» **Work required**
Begin with the first line of the entries below. Copy each line exactly, stopping after the one that contains "How should we read the comparisons?".

___ Excerpted data ___

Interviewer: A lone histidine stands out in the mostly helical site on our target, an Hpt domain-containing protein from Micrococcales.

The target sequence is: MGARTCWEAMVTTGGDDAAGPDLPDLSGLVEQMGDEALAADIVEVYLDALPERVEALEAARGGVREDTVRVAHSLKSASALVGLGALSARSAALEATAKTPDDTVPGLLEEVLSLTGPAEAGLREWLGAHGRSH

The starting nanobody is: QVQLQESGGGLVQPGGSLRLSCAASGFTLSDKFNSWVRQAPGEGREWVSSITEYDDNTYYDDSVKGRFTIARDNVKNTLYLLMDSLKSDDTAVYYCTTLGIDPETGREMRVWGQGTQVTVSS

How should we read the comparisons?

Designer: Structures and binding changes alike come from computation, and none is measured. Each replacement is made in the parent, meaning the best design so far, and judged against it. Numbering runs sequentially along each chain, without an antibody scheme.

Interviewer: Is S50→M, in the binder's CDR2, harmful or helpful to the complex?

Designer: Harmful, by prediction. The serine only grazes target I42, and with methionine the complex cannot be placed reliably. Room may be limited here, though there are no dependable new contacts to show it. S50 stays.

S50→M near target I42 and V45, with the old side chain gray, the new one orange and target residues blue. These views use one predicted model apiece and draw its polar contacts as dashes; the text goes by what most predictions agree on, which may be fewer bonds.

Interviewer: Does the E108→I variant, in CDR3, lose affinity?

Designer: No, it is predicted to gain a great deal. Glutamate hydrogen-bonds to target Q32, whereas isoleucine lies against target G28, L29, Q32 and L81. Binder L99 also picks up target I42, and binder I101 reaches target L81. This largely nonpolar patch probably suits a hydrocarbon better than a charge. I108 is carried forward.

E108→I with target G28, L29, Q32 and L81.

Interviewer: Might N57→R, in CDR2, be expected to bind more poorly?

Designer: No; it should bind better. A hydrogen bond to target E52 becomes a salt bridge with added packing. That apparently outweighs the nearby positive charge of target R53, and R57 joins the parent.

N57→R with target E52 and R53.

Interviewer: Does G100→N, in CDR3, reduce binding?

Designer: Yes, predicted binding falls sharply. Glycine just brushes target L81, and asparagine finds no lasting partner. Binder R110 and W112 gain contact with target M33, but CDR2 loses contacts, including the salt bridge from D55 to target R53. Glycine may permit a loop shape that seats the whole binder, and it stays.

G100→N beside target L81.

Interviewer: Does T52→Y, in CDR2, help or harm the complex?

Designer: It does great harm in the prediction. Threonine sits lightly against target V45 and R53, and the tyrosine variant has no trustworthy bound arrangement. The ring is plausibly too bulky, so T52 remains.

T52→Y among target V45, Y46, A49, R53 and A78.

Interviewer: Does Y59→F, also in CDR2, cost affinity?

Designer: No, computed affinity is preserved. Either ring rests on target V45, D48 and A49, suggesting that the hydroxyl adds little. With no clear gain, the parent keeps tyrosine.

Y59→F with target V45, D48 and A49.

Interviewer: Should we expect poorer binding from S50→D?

___

» **Exercise response**
Interviewer: A lone histidine stands out in the mostly helical site on our target, an Hpt domain-containing protein from Micrococcales.

The target sequence is: MGARTCWEAMVTTGGDDAAGPDLPDLSGLVEQMGDEALAADIVEVYLDALPERVEALEAARGGVREDTVRVAHSLKSASALVGLGALSARSAALEATAKTPDDTVPGLLEEVLSLTGPAEAGLREWLGAHGRSH

The starting nanobody is: QVQLQESGGGLVQPGGSLRLSCAASGFTLSDKFNSWVRQAPGEGREWVSSITEYDDNTYYDDSVKGRFTIARDNVKNTLYLLMDSLKSDDTAVYYCTTLGIDPETGREMRVWGQGTQVTVSS

How should we read the comparisons?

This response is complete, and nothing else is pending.